TASK GOAL — Your job with the data below is to output exactly the lines from the one holding "V103S overlaid on" down to the one holding "## L49D and Y100K", both included, and no others.

━━━ AVAILABLE DATA

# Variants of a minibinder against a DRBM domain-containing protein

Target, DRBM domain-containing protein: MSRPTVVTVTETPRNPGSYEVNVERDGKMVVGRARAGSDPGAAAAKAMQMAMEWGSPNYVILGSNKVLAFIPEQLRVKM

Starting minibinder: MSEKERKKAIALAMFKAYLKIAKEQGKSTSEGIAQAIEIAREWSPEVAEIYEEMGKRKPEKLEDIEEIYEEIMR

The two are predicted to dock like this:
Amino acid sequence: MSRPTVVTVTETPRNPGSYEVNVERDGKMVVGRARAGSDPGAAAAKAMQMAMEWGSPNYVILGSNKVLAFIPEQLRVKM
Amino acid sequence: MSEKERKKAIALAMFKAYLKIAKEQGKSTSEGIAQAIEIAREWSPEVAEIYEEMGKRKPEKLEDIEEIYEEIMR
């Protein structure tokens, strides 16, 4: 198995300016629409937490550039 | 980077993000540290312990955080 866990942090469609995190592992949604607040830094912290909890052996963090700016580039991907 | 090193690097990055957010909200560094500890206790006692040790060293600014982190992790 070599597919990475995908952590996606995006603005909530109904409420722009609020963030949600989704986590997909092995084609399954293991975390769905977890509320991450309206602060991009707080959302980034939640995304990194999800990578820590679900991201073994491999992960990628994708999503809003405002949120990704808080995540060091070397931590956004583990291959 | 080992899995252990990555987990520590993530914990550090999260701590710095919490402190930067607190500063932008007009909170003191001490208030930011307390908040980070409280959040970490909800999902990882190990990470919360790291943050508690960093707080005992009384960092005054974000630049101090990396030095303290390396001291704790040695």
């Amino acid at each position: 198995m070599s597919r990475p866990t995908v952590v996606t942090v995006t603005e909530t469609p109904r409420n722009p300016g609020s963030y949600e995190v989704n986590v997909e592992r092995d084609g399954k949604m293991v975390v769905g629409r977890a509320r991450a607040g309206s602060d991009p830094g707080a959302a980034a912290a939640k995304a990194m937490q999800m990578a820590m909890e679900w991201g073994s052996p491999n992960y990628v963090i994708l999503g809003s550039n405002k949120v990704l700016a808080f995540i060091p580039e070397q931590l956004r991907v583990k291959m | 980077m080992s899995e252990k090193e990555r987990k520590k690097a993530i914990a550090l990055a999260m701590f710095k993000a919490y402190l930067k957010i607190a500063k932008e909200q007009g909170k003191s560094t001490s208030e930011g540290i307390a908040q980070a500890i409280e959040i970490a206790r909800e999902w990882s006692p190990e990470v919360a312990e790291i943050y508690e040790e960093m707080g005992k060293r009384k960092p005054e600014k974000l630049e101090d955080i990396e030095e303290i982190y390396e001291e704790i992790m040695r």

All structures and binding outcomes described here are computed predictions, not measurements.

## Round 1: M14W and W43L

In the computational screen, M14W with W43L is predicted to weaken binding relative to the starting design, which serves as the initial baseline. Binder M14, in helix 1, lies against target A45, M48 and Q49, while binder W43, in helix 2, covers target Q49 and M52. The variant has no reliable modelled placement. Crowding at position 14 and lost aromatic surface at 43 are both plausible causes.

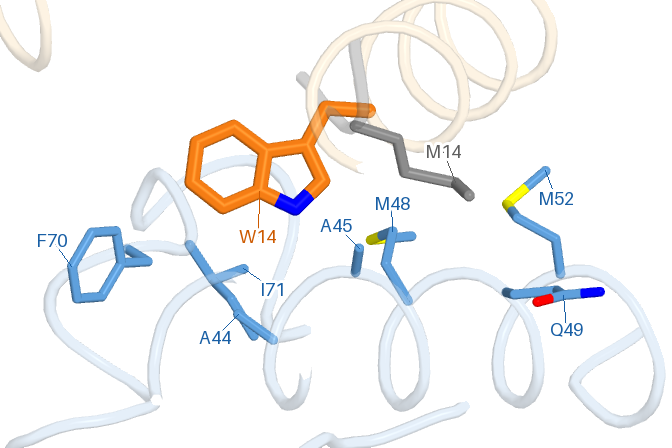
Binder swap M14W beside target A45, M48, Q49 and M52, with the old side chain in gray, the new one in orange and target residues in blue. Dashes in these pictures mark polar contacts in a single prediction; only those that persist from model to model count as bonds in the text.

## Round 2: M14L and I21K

━━━━━━
━━━ AVAILABLE DATA

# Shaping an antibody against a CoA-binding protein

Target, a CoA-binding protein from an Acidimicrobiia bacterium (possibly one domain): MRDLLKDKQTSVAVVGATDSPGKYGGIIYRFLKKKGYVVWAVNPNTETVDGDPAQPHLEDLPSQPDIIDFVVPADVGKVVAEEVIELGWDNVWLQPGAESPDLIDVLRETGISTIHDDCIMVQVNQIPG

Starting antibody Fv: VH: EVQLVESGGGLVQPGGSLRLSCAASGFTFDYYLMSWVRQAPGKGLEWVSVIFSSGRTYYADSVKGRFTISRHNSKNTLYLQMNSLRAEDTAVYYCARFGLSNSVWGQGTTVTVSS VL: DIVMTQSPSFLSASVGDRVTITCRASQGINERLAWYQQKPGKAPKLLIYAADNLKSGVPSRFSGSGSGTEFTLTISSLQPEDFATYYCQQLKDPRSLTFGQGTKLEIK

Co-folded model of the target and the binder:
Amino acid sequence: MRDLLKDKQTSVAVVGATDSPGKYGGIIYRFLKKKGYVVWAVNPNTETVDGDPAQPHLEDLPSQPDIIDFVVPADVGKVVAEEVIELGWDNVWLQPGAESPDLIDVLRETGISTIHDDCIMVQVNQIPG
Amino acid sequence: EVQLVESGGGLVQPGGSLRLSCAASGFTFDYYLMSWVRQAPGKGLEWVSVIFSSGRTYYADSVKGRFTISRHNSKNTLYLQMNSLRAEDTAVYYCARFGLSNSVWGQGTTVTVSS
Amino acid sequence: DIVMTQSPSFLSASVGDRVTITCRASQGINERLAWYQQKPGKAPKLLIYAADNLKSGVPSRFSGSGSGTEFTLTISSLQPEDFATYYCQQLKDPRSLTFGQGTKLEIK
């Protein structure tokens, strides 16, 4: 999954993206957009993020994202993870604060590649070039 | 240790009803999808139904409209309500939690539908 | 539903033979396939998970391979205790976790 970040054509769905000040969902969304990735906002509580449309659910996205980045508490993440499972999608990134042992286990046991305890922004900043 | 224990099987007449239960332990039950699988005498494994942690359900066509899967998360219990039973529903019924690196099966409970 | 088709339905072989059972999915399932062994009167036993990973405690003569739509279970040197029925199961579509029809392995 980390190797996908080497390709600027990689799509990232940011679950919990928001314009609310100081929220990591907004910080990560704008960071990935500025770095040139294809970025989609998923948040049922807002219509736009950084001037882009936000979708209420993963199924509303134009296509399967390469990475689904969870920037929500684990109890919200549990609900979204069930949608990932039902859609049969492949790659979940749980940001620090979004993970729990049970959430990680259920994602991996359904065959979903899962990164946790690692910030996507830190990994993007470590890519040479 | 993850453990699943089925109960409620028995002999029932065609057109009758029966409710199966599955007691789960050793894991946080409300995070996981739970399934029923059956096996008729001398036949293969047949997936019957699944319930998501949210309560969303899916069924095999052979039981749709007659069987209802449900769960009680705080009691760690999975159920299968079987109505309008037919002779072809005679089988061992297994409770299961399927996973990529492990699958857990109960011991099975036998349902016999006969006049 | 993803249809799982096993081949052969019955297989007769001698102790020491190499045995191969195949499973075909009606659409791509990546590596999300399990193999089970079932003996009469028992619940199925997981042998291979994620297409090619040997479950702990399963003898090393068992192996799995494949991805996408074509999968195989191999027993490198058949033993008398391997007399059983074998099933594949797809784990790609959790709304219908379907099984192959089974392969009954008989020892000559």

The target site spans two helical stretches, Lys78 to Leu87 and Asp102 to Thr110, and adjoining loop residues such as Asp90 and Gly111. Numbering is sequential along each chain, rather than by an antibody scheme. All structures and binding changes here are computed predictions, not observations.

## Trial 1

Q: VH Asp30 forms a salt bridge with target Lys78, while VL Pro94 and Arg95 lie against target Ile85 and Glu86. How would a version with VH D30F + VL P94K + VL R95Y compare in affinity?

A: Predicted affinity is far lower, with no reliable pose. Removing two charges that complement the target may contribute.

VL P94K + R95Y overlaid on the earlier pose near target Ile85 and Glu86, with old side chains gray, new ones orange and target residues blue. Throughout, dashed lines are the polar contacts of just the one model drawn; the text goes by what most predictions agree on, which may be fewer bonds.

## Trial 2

━━━━━━
━━━ AVAILABLE DATA

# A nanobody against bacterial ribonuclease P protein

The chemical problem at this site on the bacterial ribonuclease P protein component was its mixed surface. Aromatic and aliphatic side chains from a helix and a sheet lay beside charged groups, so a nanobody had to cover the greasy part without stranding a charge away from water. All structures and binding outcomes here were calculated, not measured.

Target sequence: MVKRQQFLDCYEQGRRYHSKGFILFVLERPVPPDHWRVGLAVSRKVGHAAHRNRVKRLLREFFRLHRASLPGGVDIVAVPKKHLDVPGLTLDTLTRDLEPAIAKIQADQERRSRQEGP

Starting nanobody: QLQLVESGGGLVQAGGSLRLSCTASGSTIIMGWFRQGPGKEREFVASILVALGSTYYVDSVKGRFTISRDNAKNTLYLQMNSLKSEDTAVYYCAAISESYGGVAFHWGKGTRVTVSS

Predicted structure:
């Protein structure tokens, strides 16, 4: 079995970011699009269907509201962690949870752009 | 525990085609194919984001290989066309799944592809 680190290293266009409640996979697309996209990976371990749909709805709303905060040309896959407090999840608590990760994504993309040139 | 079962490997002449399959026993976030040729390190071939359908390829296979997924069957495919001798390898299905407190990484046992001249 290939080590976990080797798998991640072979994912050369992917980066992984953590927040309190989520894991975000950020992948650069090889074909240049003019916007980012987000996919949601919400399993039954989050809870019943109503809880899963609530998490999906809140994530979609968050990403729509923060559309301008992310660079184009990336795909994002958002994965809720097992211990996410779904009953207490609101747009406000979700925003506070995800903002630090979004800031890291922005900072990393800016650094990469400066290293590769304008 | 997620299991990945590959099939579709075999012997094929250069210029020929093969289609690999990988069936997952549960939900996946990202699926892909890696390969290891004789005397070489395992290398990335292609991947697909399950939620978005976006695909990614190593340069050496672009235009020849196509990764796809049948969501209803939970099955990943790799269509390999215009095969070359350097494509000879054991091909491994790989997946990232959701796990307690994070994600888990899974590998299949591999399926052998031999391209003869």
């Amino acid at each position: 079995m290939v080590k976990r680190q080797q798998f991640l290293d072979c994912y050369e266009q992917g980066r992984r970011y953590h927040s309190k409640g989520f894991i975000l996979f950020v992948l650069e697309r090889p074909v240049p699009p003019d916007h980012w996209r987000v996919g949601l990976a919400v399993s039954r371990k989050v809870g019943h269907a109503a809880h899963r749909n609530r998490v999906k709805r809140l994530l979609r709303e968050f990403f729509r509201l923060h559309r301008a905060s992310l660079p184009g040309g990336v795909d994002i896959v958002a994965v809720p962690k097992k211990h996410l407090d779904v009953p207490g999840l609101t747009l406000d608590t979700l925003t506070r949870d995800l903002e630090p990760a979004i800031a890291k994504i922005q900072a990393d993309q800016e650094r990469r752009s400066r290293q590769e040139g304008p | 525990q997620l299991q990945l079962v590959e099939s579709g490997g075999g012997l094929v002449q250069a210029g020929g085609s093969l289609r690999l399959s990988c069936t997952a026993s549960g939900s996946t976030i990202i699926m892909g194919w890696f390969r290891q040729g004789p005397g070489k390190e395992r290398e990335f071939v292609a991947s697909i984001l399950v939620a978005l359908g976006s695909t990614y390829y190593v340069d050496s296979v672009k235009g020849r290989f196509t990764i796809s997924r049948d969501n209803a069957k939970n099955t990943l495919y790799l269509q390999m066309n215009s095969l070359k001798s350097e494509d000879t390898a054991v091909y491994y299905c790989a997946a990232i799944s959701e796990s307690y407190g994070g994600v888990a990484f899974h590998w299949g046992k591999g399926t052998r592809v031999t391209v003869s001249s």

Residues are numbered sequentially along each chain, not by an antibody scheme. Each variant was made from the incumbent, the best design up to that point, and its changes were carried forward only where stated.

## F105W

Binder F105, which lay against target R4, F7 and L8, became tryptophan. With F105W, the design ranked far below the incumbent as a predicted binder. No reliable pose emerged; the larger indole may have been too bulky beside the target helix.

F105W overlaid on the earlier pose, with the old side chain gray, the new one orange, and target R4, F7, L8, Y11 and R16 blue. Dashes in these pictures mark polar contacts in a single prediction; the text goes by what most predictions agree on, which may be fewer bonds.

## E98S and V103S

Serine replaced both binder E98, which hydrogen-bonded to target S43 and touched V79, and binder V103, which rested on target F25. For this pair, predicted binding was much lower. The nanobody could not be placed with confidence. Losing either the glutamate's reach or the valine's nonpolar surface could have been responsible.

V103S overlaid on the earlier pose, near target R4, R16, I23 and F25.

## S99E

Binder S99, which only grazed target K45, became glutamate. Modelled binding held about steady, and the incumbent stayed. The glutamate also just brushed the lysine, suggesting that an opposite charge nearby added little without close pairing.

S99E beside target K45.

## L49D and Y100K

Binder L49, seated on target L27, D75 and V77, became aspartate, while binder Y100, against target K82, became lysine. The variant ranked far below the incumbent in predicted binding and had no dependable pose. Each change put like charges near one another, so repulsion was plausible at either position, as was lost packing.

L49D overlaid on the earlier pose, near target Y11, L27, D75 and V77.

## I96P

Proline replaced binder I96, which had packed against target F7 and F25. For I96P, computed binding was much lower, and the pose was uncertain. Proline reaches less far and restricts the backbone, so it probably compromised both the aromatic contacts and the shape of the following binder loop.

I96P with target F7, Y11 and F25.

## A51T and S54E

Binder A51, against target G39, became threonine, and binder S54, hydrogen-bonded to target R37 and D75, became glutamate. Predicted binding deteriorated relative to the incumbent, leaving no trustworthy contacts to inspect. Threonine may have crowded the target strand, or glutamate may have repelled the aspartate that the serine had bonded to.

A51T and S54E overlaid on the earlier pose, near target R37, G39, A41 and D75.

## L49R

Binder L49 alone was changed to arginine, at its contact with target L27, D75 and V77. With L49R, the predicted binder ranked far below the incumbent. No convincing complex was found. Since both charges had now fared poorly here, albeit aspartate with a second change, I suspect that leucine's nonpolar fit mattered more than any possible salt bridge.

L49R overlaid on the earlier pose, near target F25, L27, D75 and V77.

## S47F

━━━━━━

FINISHED TASK —
V103S overlaid on the earlier pose, near target R4, R16, I23 and F25.

## S99E

Binder S99, which only grazed target K45, became glutamate. Modelled binding held about steady, and the incumbent stayed. The glutamate also just brushed the lysine, suggesting that an opposite charge nearby added little without close pairing.

S99E beside target K45.

## L49D and Y100K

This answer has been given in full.